A subluxation is commonly a joint that has lost its ability to move or to move properly. This nociceptive input stimulates the stress response. A chiropractic adjustment restores proper joint motion, stimulates proprioceptors and inhibits the stress response from the body. (Note: exercise cannot correct subluxation once it is present, but it is essential for long term wellness and prevention.)

Stimulation to the spine also stimulates different areas of the brain. Every adjustment fires to the cerebellum, which fires to the hypothalamus, which controls the immune and autonomic function of the body. Therefore the chiropractic adjustment can then have far reaching effects beyond just the perception of pain, but the actual function of organs. Every chiropractic adjustment indirectly helps to up-regulate immune function.

Stress Reduction Techniques for home

4 X 4 Breathing – 4 seconds in, 4 seconds hold, 4 seconds out, 4 seconds hold, repeat. Just try this 2 or 3 times and see how much better you feel.
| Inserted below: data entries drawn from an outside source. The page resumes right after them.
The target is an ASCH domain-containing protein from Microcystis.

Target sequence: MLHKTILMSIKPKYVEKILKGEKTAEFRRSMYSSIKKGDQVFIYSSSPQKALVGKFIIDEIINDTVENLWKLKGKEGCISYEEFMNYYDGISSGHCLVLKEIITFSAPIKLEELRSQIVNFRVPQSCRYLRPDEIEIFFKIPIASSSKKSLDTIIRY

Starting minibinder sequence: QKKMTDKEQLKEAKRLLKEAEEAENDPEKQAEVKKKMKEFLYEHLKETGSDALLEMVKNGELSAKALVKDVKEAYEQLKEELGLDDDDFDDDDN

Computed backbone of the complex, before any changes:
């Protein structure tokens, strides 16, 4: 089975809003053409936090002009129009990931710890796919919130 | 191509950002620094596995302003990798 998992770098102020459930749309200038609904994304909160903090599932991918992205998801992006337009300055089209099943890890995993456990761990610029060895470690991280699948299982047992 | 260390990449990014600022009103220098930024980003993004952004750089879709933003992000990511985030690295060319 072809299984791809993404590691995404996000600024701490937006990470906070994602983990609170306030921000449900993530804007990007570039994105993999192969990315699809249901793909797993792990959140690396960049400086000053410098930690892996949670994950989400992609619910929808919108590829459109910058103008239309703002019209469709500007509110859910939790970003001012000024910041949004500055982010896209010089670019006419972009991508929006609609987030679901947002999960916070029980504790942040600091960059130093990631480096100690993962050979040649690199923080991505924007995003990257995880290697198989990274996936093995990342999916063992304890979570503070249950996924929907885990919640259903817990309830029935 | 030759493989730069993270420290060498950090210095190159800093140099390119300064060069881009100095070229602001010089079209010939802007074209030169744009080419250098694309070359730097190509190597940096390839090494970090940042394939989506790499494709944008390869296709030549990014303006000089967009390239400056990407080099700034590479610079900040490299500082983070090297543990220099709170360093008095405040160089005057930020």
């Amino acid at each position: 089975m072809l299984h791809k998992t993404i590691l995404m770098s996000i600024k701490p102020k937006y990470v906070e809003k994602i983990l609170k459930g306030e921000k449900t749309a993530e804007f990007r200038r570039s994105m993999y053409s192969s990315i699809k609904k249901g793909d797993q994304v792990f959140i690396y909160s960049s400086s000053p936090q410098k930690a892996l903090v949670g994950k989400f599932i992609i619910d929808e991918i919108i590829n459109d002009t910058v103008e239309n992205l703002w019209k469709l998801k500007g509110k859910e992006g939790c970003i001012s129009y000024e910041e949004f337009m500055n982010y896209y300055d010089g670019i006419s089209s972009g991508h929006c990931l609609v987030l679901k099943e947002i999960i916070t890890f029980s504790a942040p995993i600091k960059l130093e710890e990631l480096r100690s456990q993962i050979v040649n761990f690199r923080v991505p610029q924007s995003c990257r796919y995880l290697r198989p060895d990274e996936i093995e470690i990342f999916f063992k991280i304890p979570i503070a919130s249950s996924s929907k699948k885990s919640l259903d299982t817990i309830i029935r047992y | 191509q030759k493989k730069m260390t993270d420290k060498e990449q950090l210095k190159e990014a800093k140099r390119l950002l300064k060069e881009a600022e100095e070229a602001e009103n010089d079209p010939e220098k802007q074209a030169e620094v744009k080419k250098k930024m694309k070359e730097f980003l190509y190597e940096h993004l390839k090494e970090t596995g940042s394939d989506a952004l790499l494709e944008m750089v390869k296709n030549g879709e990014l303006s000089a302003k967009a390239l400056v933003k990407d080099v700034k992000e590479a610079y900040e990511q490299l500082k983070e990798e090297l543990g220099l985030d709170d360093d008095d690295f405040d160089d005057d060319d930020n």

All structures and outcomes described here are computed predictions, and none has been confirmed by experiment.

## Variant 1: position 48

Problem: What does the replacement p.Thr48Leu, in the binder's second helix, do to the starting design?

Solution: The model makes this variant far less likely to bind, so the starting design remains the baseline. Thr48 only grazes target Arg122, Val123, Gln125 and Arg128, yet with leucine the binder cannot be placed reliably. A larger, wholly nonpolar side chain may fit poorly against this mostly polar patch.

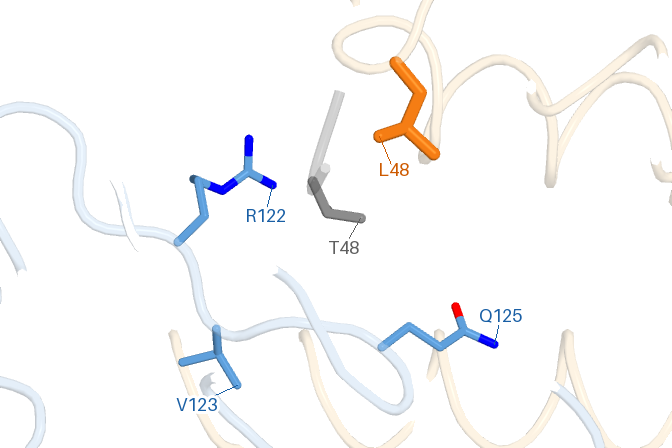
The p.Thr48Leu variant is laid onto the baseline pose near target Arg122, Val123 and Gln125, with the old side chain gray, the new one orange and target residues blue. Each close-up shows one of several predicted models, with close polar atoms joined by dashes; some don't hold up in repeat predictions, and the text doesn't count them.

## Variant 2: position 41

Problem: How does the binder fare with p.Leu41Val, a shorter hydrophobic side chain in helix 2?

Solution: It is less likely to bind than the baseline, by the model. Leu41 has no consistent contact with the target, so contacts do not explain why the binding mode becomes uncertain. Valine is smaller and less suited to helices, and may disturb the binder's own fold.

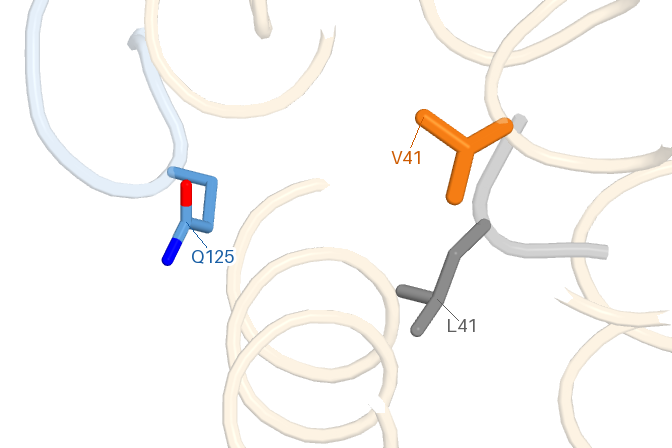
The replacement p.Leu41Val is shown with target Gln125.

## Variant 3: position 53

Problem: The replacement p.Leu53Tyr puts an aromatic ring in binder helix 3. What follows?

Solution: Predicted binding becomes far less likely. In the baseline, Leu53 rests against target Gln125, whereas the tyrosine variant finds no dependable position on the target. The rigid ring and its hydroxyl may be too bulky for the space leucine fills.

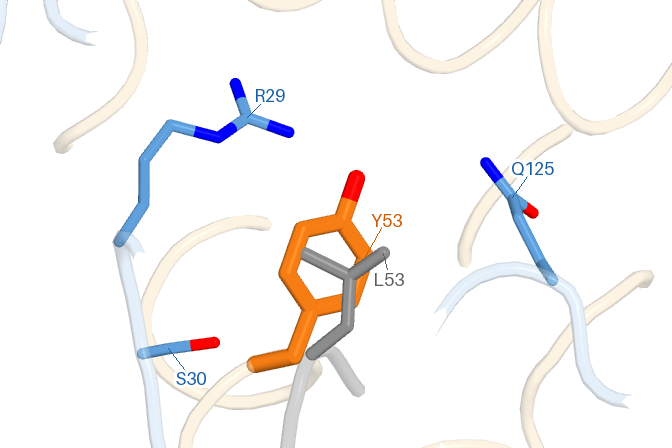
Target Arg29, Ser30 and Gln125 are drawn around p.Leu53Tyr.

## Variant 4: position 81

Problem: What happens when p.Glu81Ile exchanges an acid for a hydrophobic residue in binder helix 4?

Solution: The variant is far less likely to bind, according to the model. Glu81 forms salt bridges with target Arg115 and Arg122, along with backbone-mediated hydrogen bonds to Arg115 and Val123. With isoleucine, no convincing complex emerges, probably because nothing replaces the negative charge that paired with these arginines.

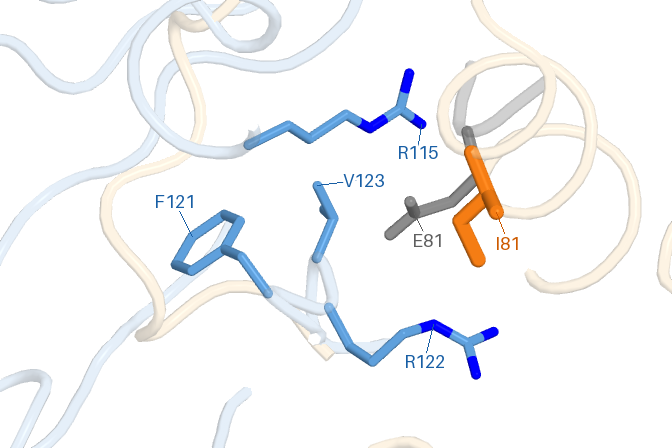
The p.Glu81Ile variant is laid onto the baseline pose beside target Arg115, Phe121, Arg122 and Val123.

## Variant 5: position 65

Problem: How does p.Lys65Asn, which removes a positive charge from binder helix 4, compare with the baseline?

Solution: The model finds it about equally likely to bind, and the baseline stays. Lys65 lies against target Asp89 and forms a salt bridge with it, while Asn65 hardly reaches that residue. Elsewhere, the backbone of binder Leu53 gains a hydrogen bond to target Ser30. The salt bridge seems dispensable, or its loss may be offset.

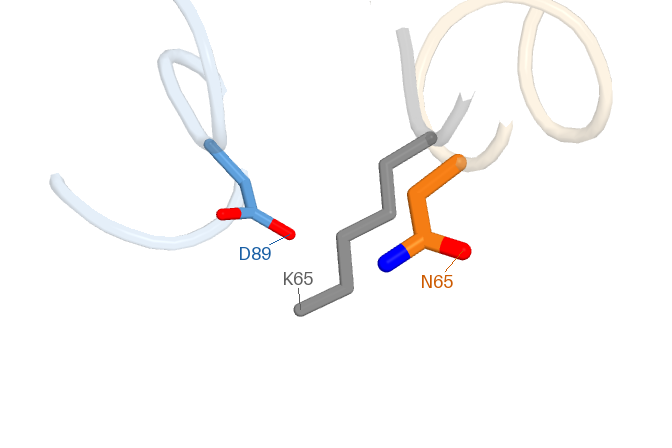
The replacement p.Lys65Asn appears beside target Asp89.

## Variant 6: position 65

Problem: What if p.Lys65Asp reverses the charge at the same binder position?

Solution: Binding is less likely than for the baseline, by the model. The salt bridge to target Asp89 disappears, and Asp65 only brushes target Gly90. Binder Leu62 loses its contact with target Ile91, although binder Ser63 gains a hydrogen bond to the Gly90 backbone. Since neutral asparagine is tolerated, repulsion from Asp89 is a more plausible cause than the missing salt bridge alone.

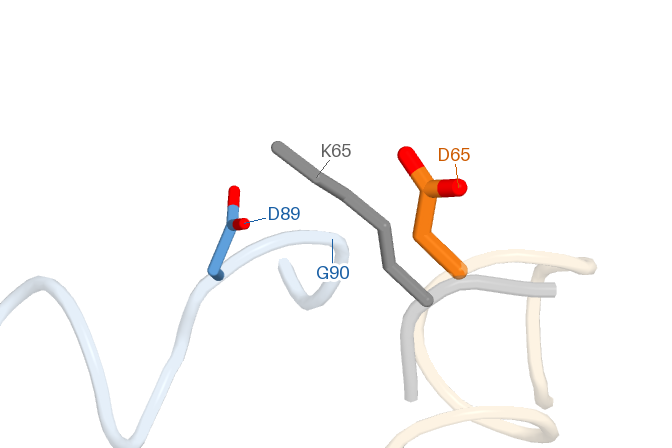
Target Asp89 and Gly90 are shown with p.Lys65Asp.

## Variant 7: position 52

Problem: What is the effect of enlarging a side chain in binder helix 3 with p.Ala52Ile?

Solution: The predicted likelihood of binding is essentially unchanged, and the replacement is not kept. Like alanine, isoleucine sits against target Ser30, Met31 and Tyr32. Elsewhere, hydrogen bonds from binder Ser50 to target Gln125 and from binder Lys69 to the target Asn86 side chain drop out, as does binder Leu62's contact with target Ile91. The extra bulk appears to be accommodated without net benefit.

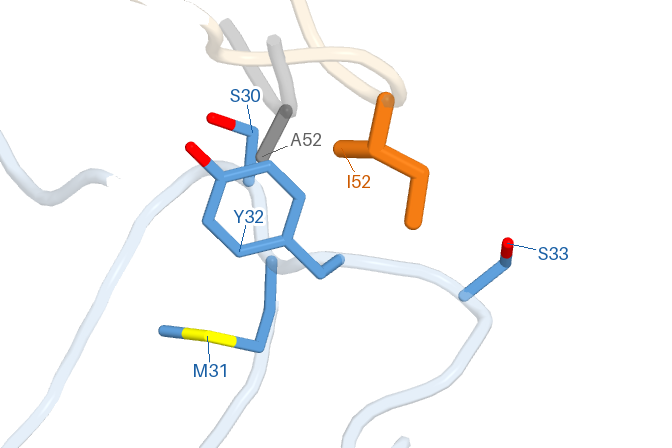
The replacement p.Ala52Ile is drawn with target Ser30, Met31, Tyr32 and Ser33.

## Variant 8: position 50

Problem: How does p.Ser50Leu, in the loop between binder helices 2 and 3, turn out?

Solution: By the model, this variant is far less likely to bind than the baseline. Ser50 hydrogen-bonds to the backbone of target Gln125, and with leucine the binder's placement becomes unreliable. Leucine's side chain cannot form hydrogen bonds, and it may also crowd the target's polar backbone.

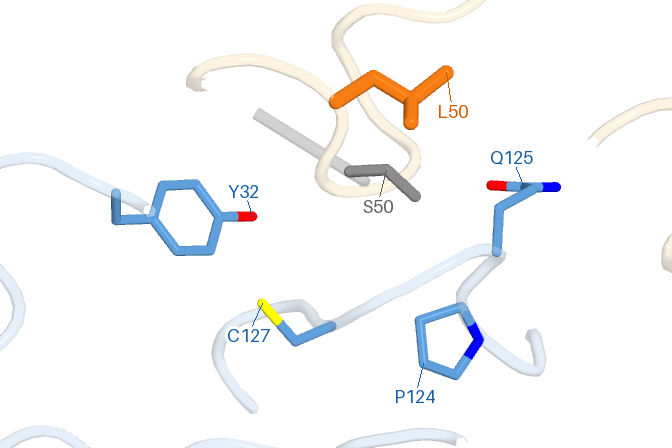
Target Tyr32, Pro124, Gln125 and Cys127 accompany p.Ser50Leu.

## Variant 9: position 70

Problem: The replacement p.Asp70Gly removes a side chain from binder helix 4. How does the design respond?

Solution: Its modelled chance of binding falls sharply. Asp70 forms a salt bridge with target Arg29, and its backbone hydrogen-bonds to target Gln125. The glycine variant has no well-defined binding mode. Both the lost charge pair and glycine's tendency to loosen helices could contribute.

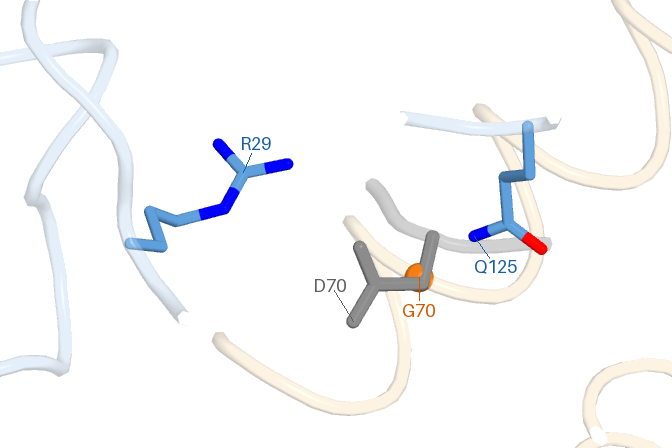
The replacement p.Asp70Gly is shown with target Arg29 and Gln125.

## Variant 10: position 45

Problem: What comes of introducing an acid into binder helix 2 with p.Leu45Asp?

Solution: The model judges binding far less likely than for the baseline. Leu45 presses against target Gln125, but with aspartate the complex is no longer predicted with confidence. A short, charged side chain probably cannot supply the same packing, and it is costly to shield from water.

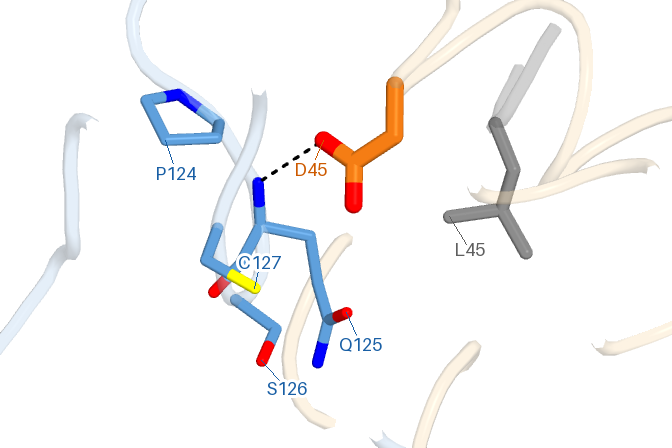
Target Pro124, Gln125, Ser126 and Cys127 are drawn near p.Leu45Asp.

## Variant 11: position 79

This strategy can also be used before bed for about 15 minutes to greatly improve sleep.

Stretch, Exercise, Move, get adjusted, stimulate those proprioceptors!!!!!

Keep a Journal or a Diary. It is often easier to give up troubling thoughts after you have written them down somewhere.

References

1. ^ The American Heritage® Stedman's Medical Dictionary Copyright © 2002, 2001, 1995 by Houghton Mifflin Company; see here

2. ^ Ron de Kloet E. et al. (2005). "Stress and the brain: from adaptation to disease". Nature Reviews Neuroscience 6, 463-475. PMID 15891777

3. Chestnut, James (2003). “The 14 foundational premises for the scientific and philosophical validation of the chiropractic wellness paradigm.” The wellness practice, Victoria, British Columbia.